O mundo está necessitando de uma forte dose de esperança. Neste editorial, mostramos que é preciso aprender a ler os acontecimentos com a objetividade da fé, para semear otimismo, com o sal do exemplo e a luz da doutrina.

Vós sois o sal da terra. Se o sal perde o sabor, com que lhe será restituído o sabor? Para nada mais serve senão para ser lançado fora e calcado pelos homens. Vós sois a luz do mundo. Não se pode ocultar uma cidade situada sobre uma montanha, nem se acende uma luz para colocá-la debaixo do alqueire, mas sim para colocá-la sobre o candeeiro, a fim de que brilhe a todos os que estão em casa. Assim brilhe vossa luz diante dos homens, para que vejam as vossas boas obras e glorifiquem vosso Pai que está nos céus [1].

Não bastam as palavras para ensinar a doutrina do Senhor. É preciso edificar com o sal do exemplo para iluminar com a luz da palavra. O que converteu os primeiros cristãos não foi certamente a novidade de uma doutrina, mas a vida daqueles que a punham em prática.
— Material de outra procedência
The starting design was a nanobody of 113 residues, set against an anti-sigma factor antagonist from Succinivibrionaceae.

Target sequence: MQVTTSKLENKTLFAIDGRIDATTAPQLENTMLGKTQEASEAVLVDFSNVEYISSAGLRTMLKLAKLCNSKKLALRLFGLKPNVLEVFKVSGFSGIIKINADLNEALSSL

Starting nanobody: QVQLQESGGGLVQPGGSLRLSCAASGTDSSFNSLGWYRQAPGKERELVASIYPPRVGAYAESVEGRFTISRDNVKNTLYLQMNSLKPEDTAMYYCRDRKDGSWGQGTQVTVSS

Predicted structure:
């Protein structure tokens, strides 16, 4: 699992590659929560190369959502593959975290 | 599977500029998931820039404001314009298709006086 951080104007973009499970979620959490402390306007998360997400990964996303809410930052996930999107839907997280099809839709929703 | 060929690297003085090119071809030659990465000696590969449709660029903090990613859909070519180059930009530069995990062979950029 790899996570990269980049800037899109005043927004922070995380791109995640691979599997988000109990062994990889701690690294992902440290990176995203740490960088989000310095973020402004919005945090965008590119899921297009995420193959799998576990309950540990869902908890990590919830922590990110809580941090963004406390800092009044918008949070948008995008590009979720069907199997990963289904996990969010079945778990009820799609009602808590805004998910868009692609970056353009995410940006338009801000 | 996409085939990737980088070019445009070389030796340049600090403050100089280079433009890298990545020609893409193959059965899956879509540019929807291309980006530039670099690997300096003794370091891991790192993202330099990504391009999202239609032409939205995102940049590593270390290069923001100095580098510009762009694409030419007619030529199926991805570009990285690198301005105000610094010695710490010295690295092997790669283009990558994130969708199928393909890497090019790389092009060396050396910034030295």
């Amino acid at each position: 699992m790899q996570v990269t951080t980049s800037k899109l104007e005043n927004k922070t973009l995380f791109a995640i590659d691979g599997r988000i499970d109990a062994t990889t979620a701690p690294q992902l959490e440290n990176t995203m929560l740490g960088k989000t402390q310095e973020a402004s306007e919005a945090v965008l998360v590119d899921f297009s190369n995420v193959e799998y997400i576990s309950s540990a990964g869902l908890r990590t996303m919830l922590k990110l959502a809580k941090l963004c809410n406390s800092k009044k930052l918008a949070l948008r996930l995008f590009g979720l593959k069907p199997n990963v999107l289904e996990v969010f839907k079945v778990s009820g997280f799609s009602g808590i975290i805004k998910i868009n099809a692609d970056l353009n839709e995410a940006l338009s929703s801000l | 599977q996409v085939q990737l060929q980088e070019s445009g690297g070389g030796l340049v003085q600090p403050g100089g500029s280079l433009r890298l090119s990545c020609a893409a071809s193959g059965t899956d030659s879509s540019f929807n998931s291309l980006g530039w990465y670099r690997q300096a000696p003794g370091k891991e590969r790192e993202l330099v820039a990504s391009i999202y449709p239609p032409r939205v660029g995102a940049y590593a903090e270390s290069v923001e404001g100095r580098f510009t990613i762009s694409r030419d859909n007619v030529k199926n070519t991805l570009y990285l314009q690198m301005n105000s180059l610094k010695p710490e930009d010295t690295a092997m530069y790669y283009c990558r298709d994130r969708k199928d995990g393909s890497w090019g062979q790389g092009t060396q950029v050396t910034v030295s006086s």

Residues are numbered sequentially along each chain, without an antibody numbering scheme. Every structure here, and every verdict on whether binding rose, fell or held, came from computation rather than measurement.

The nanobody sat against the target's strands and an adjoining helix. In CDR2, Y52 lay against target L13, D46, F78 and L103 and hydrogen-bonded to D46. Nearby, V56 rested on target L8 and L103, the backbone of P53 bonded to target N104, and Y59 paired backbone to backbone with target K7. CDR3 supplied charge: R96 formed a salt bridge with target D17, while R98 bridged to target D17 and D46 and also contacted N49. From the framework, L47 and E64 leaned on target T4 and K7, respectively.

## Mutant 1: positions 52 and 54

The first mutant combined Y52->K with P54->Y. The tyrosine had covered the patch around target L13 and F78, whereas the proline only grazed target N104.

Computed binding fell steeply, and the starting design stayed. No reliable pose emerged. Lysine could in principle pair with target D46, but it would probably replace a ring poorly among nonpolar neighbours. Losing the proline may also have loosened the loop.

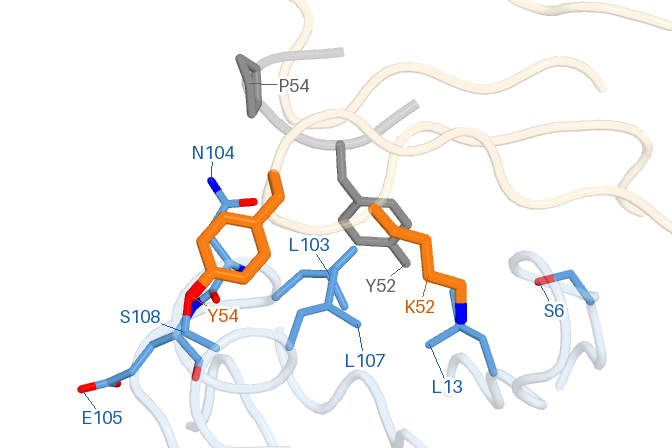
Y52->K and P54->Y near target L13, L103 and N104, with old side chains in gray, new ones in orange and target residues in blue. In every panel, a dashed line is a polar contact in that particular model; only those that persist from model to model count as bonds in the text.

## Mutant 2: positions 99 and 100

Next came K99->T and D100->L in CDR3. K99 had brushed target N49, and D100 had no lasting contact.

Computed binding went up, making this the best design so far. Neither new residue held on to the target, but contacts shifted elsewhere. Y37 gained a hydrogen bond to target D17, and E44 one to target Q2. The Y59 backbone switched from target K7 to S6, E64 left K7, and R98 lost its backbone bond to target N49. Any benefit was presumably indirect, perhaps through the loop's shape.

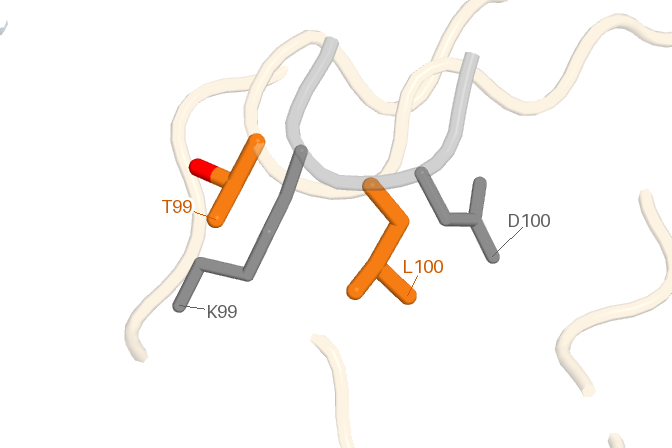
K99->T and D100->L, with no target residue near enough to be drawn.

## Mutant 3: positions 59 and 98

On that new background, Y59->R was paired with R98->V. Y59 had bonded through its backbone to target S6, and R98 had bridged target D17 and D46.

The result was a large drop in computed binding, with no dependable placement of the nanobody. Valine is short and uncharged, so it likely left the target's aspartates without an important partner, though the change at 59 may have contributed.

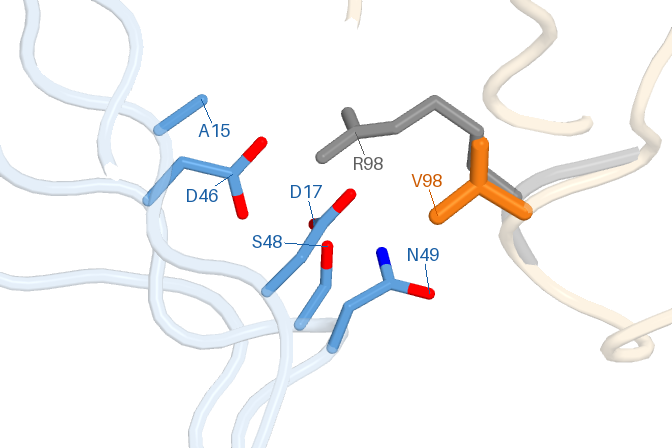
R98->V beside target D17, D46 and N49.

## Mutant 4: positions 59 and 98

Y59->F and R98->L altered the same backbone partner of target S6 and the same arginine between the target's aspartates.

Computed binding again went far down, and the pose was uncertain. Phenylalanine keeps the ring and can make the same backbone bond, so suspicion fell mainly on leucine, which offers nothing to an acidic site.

Primeiro, experimentavam o sal, a vida, a santidade, o comportamento, informado pela caridade; depois, atraídos pela alegria e a paz, abriam-se à luz da doutrina, para penetrar no mistério da graça que impulsiona a vida cristã.

Continua sendo atual este modo de atrair as pessoas à luz de Cristo. É preciso que o sal do comportamento cristão preserve da corrupção do pessimismo, da falta de esperança. A presença de pessoas alegres, otimistas e capazes de dar a razão dessa alegria permite que muitos possam viver com a esperança ativa de alcançar uma felicidade à altura das aspirações do coração humano, sem cair na tentação de conformar-se com menos.

Não são poucos os que, embora captando de algum modo a beleza dos ensinamentos de Cristo, pensam que hoje ninguém vive assim, que se trata de um ideal impraticável, ou que viver segundo a moral não está ao alcance da maioria.

Recordar a chamada universal à santidade, não consiste apenas em repetir que todos podemos e devemos ser santos. É muito mais importante mostrar que, de fato, nesta época e nesta ou naquela circunstância concreta, uma pessoa normal, nem mais nem menos dotada, com os mesmos defeitos e debilidades, pode viver a vocação batismal com radicalidade, inclusive em uma sociedade pagã.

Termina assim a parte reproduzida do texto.